2. The apparatus according to claim 1, wherein the rotary lance (14) has at least two material outlets (18).

3. The apparatus according to claim 1, wherein the measuring element (36) has a permanent magnet (40) and that the sensor (34) is a magnetic sensor.

4. The apparatus according to claim 3, wherein the permanent magnet (40) has the form of a preferably axially poled circular ring that rotates about the axis of rotation, and the radius of which is preferably at least 5 times, preferably at least 8 times as great as its thickness, measured in the radial direction.

5. The apparatus according to claim 3, wherein the measuring element (36) has a holding plate (38) that can be impacted by the tappets (52), on which plate the permanent magnet (40) is fastened.

6. The apparatus according to claim 1, wherein the rotary lance (14) has a housing (20) composed of non-ferromagnetic material, in which the at least one cylinder (26) and the measuring element (36) are accommodated.

7. The apparatus according to wherein the measuring element (36) can be moved away counter to a reset force in the direction of the at least one cylinder (26).

8. The apparatus according to claim 6, wherein the reset force is applied by means of at least one pressure spring (48, 50) that is arranged between the measuring element (36) and a housing ceiling (46) that delimits the housing (20) toward the top.
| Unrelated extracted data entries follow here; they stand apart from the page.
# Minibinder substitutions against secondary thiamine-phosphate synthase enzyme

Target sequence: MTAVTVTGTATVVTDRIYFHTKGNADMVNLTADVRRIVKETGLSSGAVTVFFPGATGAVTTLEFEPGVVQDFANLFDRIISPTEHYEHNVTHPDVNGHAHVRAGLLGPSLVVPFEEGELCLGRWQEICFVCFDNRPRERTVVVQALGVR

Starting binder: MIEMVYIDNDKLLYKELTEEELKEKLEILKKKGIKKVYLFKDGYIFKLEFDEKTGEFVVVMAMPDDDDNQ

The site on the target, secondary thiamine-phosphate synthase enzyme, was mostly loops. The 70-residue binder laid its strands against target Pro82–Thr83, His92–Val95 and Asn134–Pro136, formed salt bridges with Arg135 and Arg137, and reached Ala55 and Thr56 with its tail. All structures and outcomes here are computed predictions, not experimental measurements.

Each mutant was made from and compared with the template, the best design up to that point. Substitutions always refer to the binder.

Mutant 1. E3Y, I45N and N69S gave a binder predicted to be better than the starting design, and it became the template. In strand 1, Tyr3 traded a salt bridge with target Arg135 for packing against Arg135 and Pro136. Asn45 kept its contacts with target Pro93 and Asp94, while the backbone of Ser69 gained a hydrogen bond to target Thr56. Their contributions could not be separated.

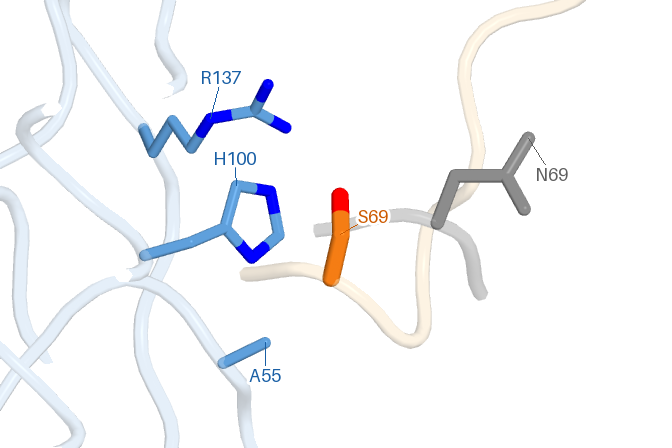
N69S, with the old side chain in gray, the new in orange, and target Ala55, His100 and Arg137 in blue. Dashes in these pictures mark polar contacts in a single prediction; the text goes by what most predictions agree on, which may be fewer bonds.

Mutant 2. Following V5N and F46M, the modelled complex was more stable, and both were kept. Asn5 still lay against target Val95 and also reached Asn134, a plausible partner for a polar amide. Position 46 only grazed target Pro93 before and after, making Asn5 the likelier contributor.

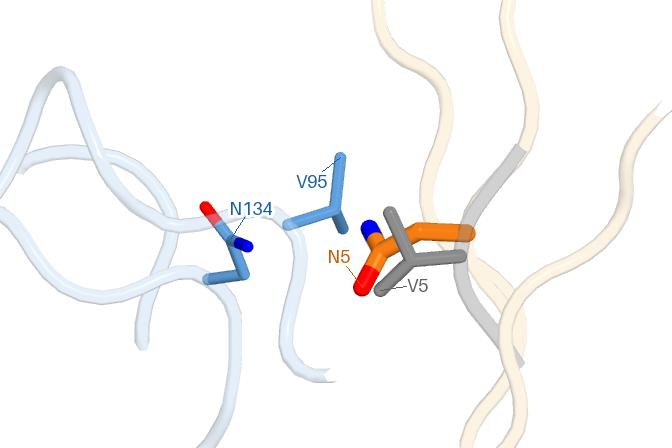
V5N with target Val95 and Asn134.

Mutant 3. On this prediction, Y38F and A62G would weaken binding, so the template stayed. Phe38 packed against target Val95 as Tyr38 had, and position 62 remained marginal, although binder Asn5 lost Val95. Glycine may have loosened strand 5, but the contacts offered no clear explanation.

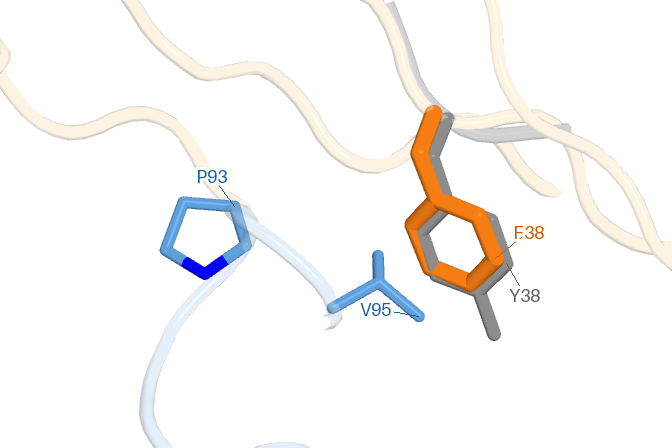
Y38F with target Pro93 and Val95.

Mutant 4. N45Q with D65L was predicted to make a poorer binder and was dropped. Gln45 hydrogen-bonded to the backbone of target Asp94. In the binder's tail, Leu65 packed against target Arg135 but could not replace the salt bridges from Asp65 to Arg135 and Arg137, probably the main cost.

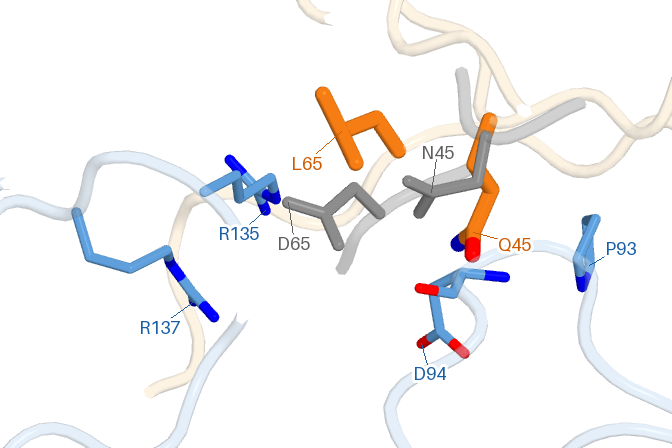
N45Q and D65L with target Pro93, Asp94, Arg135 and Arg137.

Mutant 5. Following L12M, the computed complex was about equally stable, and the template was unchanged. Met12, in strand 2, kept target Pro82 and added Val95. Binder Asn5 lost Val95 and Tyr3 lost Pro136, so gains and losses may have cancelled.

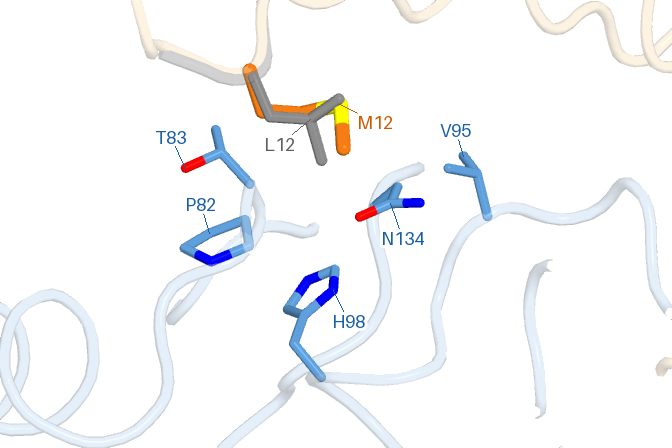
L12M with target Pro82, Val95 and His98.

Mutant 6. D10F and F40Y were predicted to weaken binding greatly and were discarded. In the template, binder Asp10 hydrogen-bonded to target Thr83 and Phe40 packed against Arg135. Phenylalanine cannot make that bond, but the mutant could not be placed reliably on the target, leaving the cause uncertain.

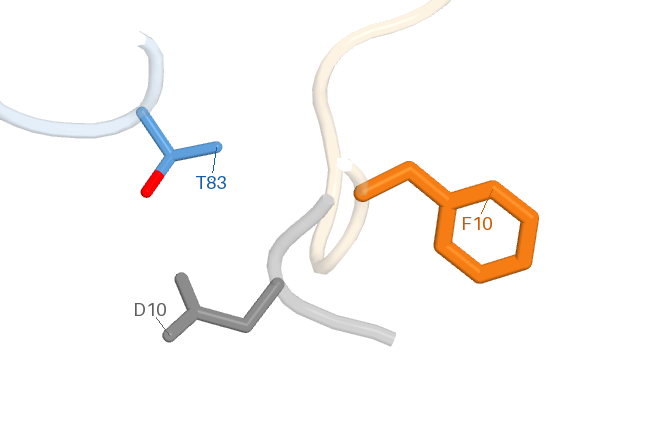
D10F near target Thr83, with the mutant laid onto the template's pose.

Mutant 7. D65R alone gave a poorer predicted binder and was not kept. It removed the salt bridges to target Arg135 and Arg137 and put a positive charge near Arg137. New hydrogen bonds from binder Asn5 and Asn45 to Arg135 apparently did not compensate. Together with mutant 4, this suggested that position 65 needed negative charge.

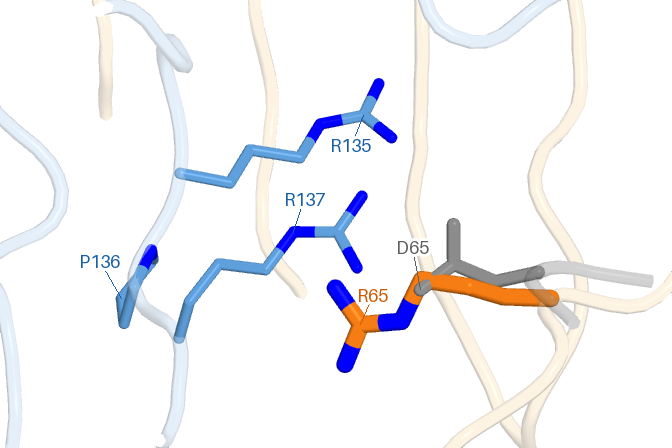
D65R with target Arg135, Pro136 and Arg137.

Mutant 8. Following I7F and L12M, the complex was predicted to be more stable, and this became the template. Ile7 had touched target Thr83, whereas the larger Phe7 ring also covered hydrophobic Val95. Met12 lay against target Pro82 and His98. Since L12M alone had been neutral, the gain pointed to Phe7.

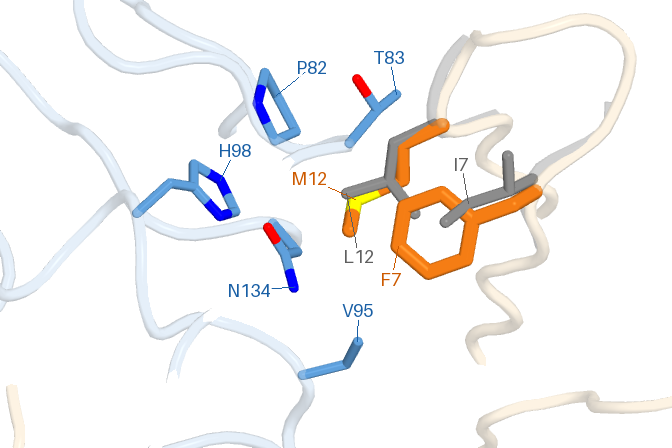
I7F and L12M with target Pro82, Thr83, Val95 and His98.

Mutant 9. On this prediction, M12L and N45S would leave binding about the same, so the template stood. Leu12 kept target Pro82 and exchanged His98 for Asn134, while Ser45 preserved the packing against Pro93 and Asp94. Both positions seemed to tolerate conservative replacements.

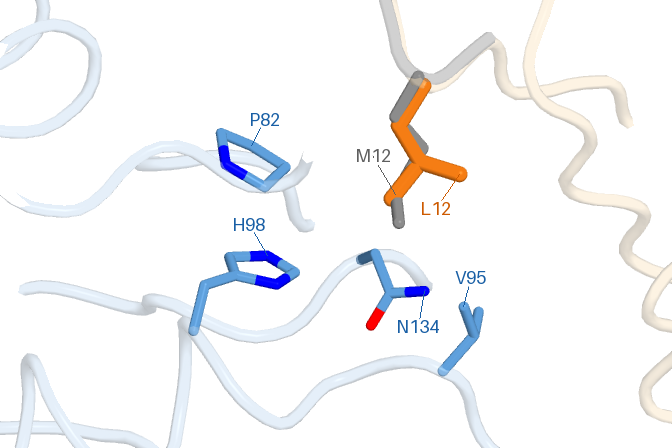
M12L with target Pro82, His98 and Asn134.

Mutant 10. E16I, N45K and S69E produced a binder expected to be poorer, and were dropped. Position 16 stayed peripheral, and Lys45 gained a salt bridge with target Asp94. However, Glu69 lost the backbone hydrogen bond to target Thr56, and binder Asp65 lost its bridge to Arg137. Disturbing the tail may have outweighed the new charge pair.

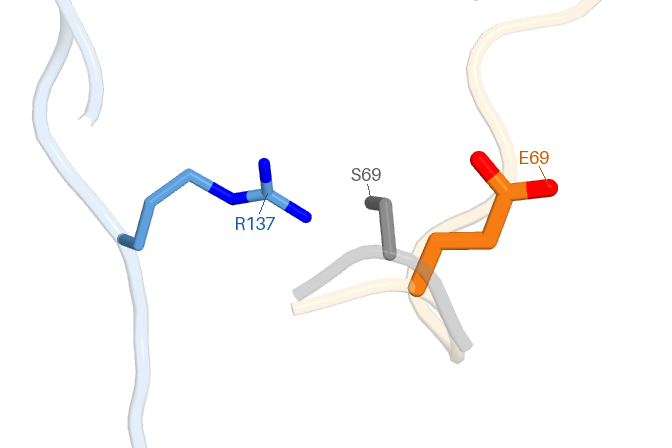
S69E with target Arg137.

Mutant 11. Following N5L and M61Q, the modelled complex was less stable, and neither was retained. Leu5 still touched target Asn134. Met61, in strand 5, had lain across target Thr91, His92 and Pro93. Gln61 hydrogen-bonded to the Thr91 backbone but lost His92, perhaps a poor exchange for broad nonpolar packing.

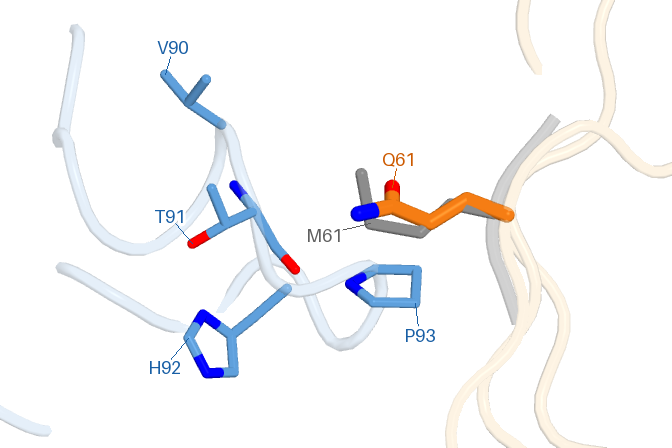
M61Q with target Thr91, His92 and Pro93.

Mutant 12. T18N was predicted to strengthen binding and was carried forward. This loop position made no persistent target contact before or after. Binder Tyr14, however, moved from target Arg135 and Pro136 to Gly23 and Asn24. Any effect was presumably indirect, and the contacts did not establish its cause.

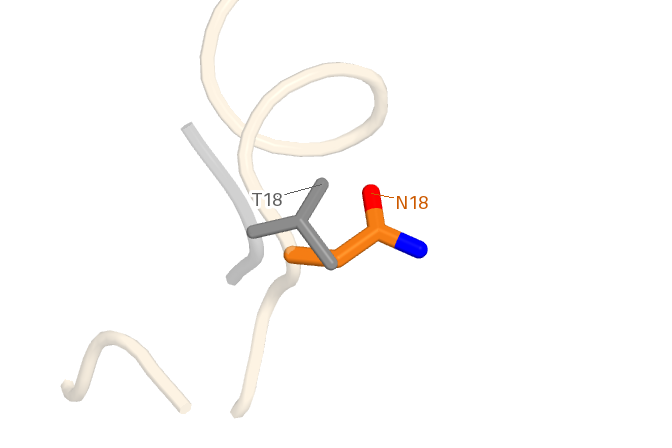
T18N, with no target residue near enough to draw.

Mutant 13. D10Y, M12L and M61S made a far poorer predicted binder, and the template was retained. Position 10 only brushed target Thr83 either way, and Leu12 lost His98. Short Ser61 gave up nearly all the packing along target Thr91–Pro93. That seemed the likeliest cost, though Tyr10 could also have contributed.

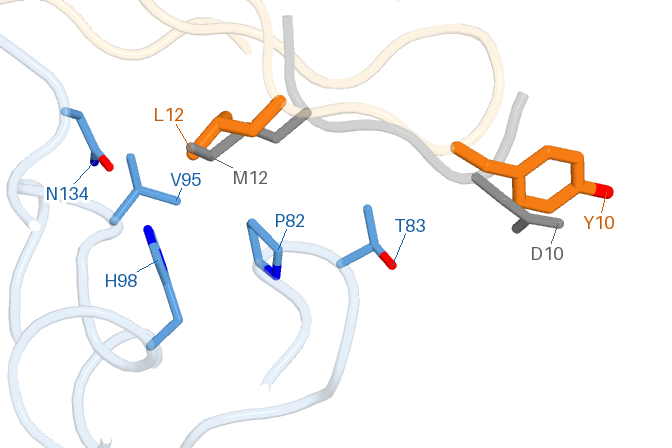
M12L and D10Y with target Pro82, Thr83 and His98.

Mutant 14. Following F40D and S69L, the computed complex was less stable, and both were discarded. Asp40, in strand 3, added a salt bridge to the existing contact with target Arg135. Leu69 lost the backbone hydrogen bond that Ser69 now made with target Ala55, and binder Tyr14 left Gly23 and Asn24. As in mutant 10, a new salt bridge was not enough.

9. The apparatus according to claim 8, wherein each of the pressure springs (48, 50) has a further pressure spring (48′, 50′) assigned to it that counteracts it with a weaker reset force and presses against the measuring element (36) from the bottom.

10. The apparatus according to claim 1, wherein the measuring element (36) is guided by means of at least one guiding pin (42, 44) that extends in the longitudinal direction, wherein each guiding pin (42, 44) extends through the measuring element (36).

11. The apparatus according to claim 8, wherein at least one of the guiding pins (42, 44) is arranged centered, through one of the pressure springs (48, 50), and, if applicable, through one of the further pressure springs (48′, 50′), wherein the related pressure spring (48, 50) is configured or further pressure springs (48′, 50′) is/are are configured as a helical spring.

12. The apparatus according to claim 2, wherein the cylinders (26) are arranged at equal distances from one another and at equal distances from the axis of rotation.

13. The apparatus according to claim 1, wherein each tappet (52) is connected off-center with the corresponding piston (30) and is arranged closer to the axis of rotation than the longitudinal center axis of the piston (30).